Electrochromism in tungsten oxides and related systems has been recognized for long time and has been still of interest for display applications. Redox transitions and related reversible coloration of thin WO₃ films are believed to be controlled by simultaneous injection or removal of electrons and protons. The dynamics of partial reduction (in acid medium) of transparent tungsten(VI) oxides to blue hydrogen tungsten(VI,V) oxide bronzes or lower tungsten(VI,IV) oxides is largely dependent of the oxide morphology, nanostructuring, degree of hydration, or population of colored W(VI,V) or W(VI,IV) sites. For example, by depositing nanorods of tungsten oxide, rather than conventional tungsten oxide, on the ITO conducting glass (or  the inert glassy carbon) substrate, the enhancement in the degree of the system's voltammetric reduction in acid medium (0.5 M H₂SO₄) has been observed. Tungsten oxide nanorods seem to be partially and reversibly reduced not only to nonstoichiometric hydrogen tungsten(VI,V) oxide bronzes (H_xWO₃, 0<x<1) but also substoichiometric lower tungsten (VI,IV) oxides (WO_3-y, 0<y<1).

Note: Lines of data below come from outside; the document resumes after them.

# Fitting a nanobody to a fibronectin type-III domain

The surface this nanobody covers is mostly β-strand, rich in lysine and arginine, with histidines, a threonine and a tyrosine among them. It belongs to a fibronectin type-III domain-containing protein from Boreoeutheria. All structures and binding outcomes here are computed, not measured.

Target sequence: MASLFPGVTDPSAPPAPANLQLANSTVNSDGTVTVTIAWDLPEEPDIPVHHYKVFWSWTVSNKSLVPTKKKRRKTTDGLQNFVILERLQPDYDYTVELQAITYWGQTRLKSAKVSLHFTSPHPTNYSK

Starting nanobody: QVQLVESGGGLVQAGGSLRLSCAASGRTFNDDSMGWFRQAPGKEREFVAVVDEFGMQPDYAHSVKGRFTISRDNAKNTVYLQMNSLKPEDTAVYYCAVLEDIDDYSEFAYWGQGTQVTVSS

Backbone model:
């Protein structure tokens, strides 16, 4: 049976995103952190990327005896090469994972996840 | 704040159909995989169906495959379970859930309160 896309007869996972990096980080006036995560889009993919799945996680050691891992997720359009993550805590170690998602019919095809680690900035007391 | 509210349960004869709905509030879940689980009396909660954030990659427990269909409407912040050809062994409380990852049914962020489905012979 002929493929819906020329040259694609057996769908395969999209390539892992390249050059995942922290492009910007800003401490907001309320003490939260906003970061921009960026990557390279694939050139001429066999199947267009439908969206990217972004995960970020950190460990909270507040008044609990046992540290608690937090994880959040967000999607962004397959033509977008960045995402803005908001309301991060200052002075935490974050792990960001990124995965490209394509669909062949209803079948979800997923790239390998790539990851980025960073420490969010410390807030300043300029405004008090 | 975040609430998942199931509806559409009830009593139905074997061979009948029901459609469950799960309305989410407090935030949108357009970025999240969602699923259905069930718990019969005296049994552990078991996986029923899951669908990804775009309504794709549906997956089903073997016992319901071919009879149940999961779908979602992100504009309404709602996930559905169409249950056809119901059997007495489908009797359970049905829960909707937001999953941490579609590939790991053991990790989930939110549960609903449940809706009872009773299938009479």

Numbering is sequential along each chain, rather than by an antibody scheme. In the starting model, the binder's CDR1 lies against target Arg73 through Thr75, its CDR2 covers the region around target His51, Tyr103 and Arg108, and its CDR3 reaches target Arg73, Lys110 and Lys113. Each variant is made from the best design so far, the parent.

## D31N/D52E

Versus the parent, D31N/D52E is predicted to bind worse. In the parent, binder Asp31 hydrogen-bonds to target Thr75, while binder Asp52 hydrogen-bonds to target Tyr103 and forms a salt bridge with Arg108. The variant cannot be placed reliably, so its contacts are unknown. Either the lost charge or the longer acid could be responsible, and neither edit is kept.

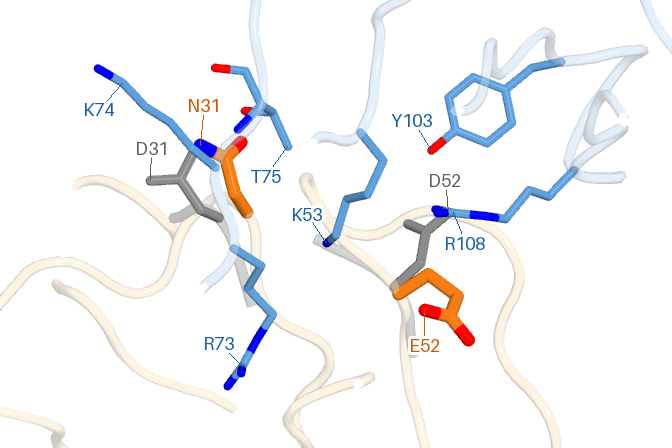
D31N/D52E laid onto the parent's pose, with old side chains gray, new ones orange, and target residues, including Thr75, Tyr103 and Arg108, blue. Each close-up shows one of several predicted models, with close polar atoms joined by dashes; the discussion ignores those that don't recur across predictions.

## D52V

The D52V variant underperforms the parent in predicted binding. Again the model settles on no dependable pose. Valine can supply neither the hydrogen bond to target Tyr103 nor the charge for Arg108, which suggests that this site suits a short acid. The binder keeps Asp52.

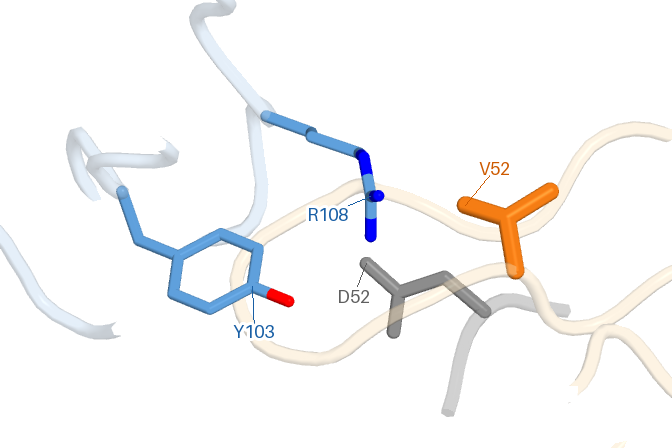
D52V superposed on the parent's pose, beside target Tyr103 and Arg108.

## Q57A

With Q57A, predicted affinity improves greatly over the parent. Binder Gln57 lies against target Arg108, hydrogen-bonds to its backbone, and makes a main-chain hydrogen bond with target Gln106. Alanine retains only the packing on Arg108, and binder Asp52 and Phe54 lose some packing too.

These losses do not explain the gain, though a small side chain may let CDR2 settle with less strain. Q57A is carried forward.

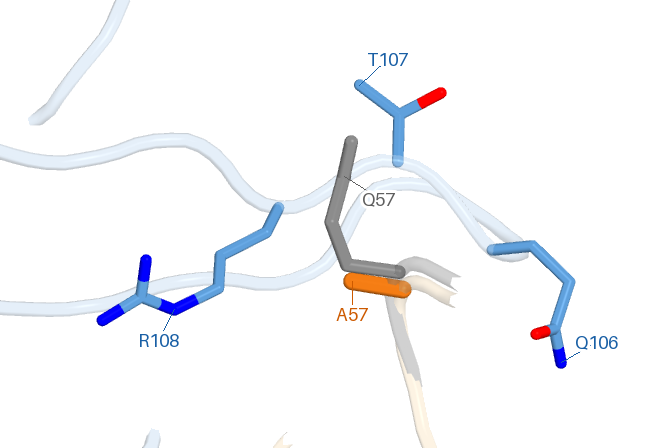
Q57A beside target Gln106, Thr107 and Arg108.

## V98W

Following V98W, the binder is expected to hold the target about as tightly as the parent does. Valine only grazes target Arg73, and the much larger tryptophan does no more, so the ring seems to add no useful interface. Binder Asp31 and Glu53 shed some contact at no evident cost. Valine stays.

            Another important issue is the mobility and availability of protons within the tungsten oxide film. We have found that by controlled admixing of tungsten oxide with zirconia nanoparticles both nanostructured morphology and high mobility of protons can be adjusted. The resulting mixed (hybrid or composite) system is well-behaved: redox reactions (which are characteristics of WO₃) are fast and reversible despite the presence of semiconducting zirconia (ZrO­₂). While ZrO₂ is not electroative, WO₃ undergoes redox reactions leading to formation of partially reduced hydrogen bronzes (H_xWO₃) in which mobility of H⁺ is coupled to electron transfers. The composite material is stabilized through electrostatic attraction between positively charged zirconium oxo cations (ZrO²⁺, ZrOH³⁺, [Zr₃(OH)₄]³⁺) and anionic tungstates (WO₄^2- in WO₃*H₂O or H₂WO₄). Among important issues are: high population of hydroxyl groups and high mobility of protons at surfaces of zirconia (ZrO₂) nanostructures in addition to the existence of fast electron transfers coupled to proton displacements in partially reduced tungsten oxides (H_xWO₃). In a different series of chronocoulometric experiments, diffusion coefficients (for charge propagation) have been determined, and they have been found typically higher for hybrid mixed metal (tungsten(VI)/zirconium(IV) oxide films (close to 10^-7 cm s^-1).  Mechanistic considerations and the results of spectroelectrochemical and diagnostic spectroscopic (e.g. FTIR) experiments will also be provided.

We acknowledge collaboration with Christian Perruchot and Mohamed Jouini from ITODYS, Université Paris Diderot, France.